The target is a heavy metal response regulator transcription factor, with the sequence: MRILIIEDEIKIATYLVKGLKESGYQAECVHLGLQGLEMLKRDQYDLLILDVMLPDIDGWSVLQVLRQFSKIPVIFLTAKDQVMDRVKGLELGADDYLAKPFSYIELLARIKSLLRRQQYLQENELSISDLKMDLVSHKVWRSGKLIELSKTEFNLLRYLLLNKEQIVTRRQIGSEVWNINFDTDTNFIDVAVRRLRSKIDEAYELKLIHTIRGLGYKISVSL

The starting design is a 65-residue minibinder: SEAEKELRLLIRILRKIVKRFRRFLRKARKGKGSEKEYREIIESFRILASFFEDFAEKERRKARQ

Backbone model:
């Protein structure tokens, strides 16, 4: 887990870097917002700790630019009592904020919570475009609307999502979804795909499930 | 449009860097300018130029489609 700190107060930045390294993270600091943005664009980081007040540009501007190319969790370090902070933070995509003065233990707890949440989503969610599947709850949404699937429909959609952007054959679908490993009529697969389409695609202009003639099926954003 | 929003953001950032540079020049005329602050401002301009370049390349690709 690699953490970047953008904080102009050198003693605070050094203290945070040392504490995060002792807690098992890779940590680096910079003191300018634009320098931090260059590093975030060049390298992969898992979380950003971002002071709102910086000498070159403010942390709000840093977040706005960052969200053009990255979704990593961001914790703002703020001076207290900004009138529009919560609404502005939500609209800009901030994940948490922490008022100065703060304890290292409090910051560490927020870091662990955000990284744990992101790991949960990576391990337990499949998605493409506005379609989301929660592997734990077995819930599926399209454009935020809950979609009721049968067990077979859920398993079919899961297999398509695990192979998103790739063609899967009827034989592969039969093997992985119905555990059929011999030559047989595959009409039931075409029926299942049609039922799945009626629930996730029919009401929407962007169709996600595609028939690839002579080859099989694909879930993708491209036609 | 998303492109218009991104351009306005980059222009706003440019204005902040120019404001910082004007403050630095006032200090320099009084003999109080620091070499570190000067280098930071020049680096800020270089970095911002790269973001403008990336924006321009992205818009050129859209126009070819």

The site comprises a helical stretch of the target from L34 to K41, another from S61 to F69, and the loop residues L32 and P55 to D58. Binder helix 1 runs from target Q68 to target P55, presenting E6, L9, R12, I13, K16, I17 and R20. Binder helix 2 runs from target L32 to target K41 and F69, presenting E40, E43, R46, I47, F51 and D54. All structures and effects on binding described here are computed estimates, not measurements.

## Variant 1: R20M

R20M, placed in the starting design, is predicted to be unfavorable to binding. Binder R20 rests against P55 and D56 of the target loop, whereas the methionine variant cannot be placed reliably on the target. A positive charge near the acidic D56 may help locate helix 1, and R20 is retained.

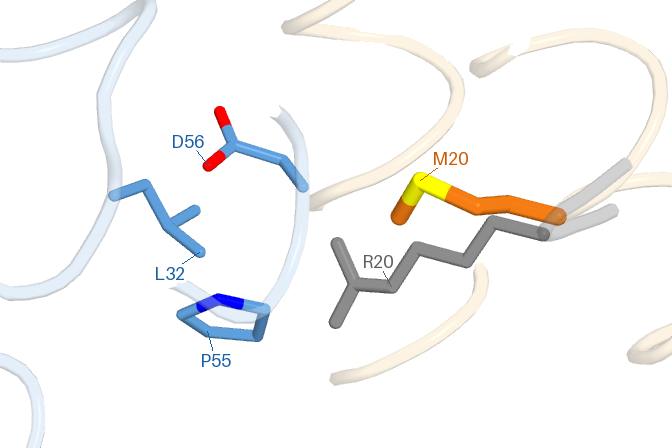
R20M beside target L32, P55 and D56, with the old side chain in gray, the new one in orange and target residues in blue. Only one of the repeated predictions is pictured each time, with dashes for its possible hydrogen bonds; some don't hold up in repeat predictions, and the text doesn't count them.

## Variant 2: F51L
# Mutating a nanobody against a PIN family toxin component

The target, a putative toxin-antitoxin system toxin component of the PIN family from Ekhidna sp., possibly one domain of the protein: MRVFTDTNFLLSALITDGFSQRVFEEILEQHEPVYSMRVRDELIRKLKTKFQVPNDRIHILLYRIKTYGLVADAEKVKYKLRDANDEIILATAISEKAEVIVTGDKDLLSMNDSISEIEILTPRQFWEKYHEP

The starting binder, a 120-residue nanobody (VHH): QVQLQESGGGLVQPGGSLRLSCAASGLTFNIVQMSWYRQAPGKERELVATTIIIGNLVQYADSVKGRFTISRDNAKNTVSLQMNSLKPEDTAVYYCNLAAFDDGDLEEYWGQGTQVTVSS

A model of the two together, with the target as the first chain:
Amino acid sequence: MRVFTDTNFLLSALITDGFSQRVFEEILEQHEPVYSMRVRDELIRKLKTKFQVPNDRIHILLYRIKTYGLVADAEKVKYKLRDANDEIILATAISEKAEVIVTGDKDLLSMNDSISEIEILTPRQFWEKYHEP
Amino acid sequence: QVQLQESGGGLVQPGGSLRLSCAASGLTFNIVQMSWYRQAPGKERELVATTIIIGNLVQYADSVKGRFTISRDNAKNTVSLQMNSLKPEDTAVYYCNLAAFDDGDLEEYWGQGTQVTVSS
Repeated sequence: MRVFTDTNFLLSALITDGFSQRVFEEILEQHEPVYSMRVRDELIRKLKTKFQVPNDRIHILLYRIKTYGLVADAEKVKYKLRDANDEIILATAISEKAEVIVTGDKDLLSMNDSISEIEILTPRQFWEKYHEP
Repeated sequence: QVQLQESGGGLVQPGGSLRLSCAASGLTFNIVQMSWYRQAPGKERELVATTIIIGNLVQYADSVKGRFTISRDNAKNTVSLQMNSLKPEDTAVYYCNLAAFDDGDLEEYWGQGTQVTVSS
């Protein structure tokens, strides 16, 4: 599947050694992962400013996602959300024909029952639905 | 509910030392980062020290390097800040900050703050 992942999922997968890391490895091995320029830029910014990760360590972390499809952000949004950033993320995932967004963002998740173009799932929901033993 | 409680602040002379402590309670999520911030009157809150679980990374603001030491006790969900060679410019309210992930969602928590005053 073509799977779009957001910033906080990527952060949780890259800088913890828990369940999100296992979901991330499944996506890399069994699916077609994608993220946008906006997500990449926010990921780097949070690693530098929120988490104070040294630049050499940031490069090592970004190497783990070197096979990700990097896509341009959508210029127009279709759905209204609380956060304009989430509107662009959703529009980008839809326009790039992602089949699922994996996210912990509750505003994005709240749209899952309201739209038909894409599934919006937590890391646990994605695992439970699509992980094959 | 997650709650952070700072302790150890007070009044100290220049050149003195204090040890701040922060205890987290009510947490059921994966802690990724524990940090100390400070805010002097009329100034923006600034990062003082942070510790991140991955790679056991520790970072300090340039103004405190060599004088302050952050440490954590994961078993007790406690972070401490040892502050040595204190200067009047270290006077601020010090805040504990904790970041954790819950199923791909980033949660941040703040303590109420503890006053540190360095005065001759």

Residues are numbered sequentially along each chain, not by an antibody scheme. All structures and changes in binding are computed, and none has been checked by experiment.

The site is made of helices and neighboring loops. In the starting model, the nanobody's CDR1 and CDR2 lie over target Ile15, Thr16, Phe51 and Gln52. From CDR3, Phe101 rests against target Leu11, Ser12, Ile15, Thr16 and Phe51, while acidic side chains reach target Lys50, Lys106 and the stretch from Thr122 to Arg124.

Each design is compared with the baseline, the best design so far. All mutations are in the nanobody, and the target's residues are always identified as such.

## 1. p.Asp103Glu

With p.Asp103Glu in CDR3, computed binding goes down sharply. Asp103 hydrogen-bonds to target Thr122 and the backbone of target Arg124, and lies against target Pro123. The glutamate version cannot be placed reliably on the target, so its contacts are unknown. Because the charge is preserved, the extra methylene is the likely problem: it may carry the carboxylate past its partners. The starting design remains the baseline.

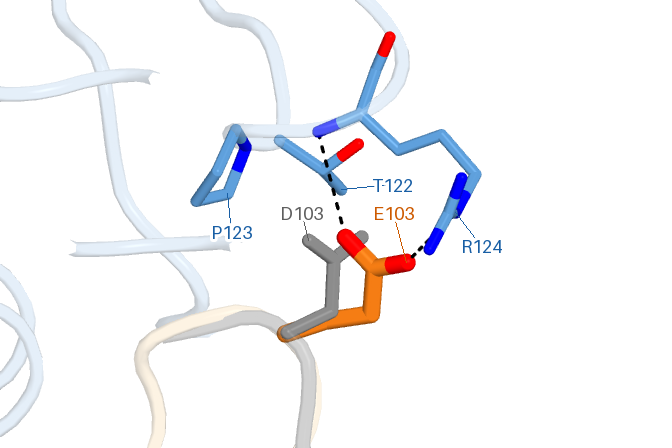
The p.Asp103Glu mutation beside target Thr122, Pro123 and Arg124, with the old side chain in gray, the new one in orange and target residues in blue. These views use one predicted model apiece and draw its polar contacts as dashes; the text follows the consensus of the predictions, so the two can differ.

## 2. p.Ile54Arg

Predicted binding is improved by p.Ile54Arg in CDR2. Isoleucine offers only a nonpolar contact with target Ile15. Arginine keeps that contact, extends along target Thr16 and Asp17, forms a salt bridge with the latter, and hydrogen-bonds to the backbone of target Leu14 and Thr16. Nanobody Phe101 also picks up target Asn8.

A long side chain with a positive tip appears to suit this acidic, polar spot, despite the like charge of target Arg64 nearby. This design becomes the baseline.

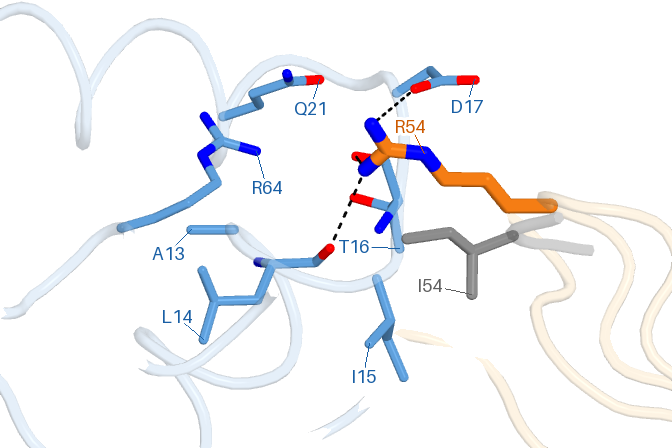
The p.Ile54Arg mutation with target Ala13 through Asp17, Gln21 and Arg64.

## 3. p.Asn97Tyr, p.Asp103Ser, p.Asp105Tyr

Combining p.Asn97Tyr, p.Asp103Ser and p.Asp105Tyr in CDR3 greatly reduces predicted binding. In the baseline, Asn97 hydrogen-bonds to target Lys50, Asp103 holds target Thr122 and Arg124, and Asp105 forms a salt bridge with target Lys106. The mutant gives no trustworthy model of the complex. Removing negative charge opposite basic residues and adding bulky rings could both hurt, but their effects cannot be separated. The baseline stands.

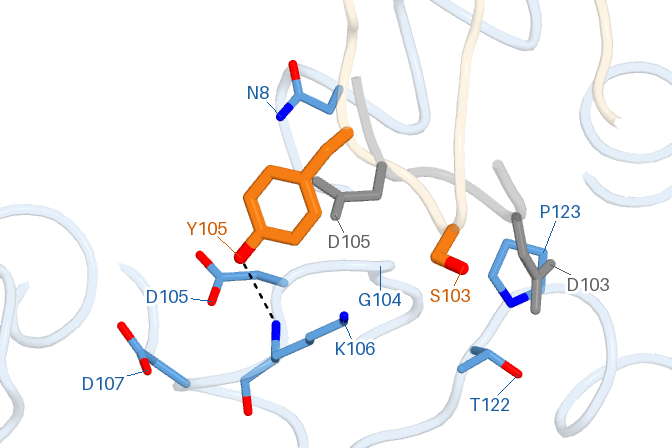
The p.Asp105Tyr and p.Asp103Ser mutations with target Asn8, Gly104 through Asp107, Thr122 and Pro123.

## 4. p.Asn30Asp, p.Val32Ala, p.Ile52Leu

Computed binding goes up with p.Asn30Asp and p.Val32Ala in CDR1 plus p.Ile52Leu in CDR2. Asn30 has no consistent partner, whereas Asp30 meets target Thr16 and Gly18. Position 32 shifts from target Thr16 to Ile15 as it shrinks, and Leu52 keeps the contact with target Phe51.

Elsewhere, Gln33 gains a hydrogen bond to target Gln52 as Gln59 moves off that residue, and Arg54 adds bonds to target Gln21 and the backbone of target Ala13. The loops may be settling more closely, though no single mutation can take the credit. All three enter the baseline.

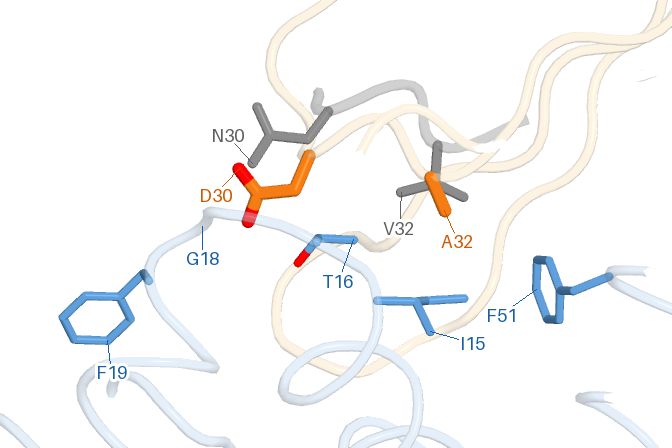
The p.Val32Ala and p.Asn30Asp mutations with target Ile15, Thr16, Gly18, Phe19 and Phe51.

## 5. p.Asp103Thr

========

# PROBLEM STATEMENT:
Your task is to transcribe exactly the lines from the one containing "Elsewhere, Gln33 gains" through the final line of the entries above, pictures excluded.

# RESULT:
Elsewhere, Gln33 gains a hydrogen bond to target Gln52 as Gln59 moves off that residue, and Arg54 adds bonds to target Gln21 and the backbone of target Ala13. The loops may be settling more closely, though no single mutation can take the credit. All three enter the baseline.

The p.Val32Ala and p.Asn30Asp mutations with target Ile15, Thr16, Gly18, Phe19 and Phe51.

## 5. p.Asp103Thr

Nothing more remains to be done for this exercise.